Line by line, copy the records below exactly and leave the pictures out.

* * * * * * *

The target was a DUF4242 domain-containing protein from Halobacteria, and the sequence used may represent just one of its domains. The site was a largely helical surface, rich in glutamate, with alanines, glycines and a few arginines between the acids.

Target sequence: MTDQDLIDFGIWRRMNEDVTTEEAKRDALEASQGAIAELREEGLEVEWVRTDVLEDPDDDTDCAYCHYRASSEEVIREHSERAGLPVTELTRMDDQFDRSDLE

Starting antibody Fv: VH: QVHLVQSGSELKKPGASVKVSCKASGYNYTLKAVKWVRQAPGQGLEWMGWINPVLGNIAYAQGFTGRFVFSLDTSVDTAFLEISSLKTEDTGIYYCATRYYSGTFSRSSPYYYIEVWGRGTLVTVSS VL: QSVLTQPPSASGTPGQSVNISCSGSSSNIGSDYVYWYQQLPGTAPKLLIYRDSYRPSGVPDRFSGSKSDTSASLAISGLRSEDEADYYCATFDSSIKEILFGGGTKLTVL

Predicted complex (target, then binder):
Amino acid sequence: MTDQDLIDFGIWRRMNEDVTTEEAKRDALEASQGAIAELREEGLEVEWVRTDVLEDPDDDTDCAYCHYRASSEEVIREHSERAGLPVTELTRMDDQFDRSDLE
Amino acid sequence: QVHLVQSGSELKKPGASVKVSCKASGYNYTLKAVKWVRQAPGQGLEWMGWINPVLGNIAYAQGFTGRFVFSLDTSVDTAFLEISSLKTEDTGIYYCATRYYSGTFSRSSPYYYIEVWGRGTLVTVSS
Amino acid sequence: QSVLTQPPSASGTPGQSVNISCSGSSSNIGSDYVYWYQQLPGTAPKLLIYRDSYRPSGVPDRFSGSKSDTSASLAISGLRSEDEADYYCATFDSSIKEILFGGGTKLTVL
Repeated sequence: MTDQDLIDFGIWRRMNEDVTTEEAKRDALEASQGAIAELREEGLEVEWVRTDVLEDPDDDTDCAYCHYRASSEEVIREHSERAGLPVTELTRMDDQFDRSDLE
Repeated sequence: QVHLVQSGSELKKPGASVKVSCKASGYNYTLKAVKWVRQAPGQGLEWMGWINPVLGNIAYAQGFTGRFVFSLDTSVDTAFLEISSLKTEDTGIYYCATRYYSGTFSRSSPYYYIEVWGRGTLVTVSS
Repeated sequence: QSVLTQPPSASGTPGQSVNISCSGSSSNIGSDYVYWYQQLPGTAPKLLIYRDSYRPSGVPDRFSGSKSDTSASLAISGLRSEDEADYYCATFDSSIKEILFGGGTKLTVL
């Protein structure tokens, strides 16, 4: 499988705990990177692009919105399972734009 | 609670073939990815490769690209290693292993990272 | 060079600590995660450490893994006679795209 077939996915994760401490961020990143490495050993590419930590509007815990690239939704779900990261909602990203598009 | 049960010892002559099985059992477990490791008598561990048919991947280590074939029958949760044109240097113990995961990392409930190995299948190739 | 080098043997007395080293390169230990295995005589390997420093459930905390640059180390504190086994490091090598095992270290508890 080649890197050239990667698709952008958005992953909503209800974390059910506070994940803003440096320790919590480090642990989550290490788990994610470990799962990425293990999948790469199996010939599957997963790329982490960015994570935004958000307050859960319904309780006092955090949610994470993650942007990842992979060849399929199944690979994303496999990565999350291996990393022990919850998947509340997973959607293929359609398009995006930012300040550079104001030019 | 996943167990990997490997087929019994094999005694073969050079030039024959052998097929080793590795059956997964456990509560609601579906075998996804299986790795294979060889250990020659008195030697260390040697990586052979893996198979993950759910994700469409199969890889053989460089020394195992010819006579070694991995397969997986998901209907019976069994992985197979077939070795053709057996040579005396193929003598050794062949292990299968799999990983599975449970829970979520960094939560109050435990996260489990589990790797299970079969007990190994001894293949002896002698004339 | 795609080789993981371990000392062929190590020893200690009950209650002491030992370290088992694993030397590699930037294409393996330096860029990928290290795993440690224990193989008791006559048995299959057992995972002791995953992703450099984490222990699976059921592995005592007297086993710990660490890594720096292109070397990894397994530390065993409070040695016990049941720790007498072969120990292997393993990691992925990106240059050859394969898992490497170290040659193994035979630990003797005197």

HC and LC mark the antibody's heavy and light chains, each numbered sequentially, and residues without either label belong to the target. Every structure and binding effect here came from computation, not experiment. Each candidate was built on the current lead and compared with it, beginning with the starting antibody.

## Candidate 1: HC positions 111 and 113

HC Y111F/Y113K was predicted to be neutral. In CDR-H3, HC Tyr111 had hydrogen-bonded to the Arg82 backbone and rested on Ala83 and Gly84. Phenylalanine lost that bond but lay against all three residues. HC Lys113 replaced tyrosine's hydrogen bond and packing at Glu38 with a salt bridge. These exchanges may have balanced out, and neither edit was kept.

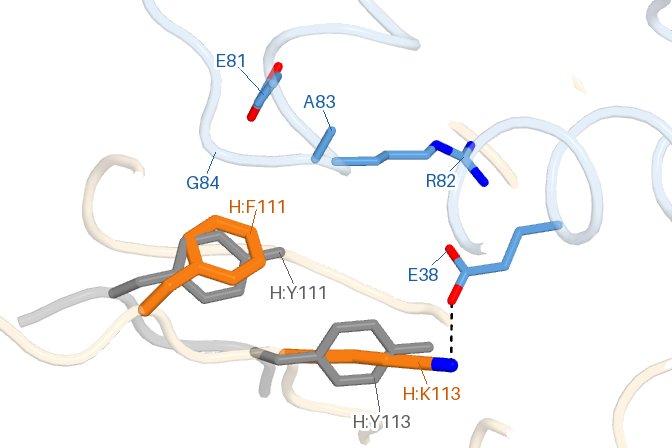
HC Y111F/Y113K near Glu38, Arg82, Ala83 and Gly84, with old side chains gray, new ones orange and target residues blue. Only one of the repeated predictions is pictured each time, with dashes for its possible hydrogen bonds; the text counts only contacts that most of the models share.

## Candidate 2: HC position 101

* * * * * * *

> [RESULT FOR THIS TASK]:
The target was a DUF4242 domain-containing protein from Halobacteria, and the sequence used may represent just one of its domains. The site was a largely helical surface, rich in glutamate, with alanines, glycines and a few arginines between the acids.

Target sequence: MTDQDLIDFGIWRRMNEDVTTEEAKRDALEASQGAIAELREEGLEVEWVRTDVLEDPDDDTDCAYCHYRASSEEVIREHSERAGLPVTELTRMDDQFDRSDLE

Starting antibody Fv: VH: QVHLVQSGSELKKPGASVKVSCKASGYNYTLKAVKWVRQAPGQGLEWMGWINPVLGNIAYAQGFTGRFVFSLDTSVDTAFLEISSLKTEDTGIYYCATRYYSGTFSRSSPYYYIEVWGRGTLVTVSS VL: QSVLTQPPSASGTPGQSVNISCSGSSSNIGSDYVYWYQQLPGTAPKLLIYRDSYRPSGVPDRFSGSKSDTSASLAISGLRSEDEADYYCATFDSSIKEILFGGGTKLTVL

Predicted complex (target, then binder):
Amino acid sequence: MTDQDLIDFGIWRRMNEDVTTEEAKRDALEASQGAIAELREEGLEVEWVRTDVLEDPDDDTDCAYCHYRASSEEVIREHSERAGLPVTELTRMDDQFDRSDLE
Amino acid sequence: QVHLVQSGSELKKPGASVKVSCKASGYNYTLKAVKWVRQAPGQGLEWMGWINPVLGNIAYAQGFTGRFVFSLDTSVDTAFLEISSLKTEDTGIYYCATRYYSGTFSRSSPYYYIEVWGRGTLVTVSS
Amino acid sequence: QSVLTQPPSASGTPGQSVNISCSGSSSNIGSDYVYWYQQLPGTAPKLLIYRDSYRPSGVPDRFSGSKSDTSASLAISGLRSEDEADYYCATFDSSIKEILFGGGTKLTVL
Repeated sequence: MTDQDLIDFGIWRRMNEDVTTEEAKRDALEASQGAIAELREEGLEVEWVRTDVLEDPDDDTDCAYCHYRASSEEVIREHSERAGLPVTELTRMDDQFDRSDLE
Repeated sequence: QVHLVQSGSELKKPGASVKVSCKASGYNYTLKAVKWVRQAPGQGLEWMGWINPVLGNIAYAQGFTGRFVFSLDTSVDTAFLEISSLKTEDTGIYYCATRYYSGTFSRSSPYYYIEVWGRGTLVTVSS
Repeated sequence: QSVLTQPPSASGTPGQSVNISCSGSSSNIGSDYVYWYQQLPGTAPKLLIYRDSYRPSGVPDRFSGSKSDTSASLAISGLRSEDEADYYCATFDSSIKEILFGGGTKLTVL
């Protein structure tokens, strides 16, 4: 499988705990990177692009919105399972734009 | 609670073939990815490769690209290693292993990272 | 060079600590995660450490893994006679795209 077939996915994760401490961020990143490495050993590419930590509007815990690239939704779900990261909602990203598009 | 049960010892002559099985059992477990490791008598561990048919991947280590074939029958949760044109240097113990995961990392409930190995299948190739 | 080098043997007395080293390169230990295995005589390997420093459930905390640059180390504190086994490091090598095992270290508890 080649890197050239990667698709952008958005992953909503209800974390059910506070994940803003440096320790919590480090642990989550290490788990994610470990799962990425293990999948790469199996010939599957997963790329982490960015994570935004958000307050859960319904309780006092955090949610994470993650942007990842992979060849399929199944690979994303496999990565999350291996990393022990919850998947509340997973959607293929359609398009995006930012300040550079104001030019 | 996943167990990997490997087929019994094999005694073969050079030039024959052998097929080793590795059956997964456990509560609601579906075998996804299986790795294979060889250990020659008195030697260390040697990586052979893996198979993950759910994700469409199969890889053989460089020394195992010819006579070694991995397969997986998901209907019976069994992985197979077939070795053709057996040579005396193929003598050794062949292990299968799999990983599975449970829970979520960094939560109050435990996260489990589990790797299970079969007990190994001894293949002896002698004339 | 795609080789993981371990000392062929190590020893200690009950209650002491030992370290088992694993030397590699930037294409393996330096860029990928290290795993440690224990193989008791006559048995299959057992995972002791995953992703450099984490222990699976059921592995005592007297086993710990660490890594720096292109070397990894397994530390065993409070040695016990049941720790007498072969120990292997393993990691992925990106240059050859394969898992490497170290040659193994035979630990003797005197």

HC and LC mark the antibody's heavy and light chains, each numbered sequentially, and residues without either label belong to the target. Every structure and binding effect here came from computation, not experiment. Each candidate was built on the current lead and compared with it, beginning with the starting antibody.

## Candidate 1: HC positions 111 and 113

HC Y111F/Y113K was predicted to be neutral. In CDR-H3, HC Tyr111 had hydrogen-bonded to the Arg82 backbone and rested on Ala83 and Gly84. Phenylalanine lost that bond but lay against all three residues. HC Lys113 replaced tyrosine's hydrogen bond and packing at Glu38 with a salt bridge. These exchanges may have balanced out, and neither edit was kept.

HC Y111F/Y113K near Glu38, Arg82, Ala83 and Gly84, with old side chains gray, new ones orange and target residues blue. Only one of the repeated predictions is pictured each time, with dashes for its possible hydrogen bonds; the text counts only contacts that most of the models share.

## Candidate 2: HC position 101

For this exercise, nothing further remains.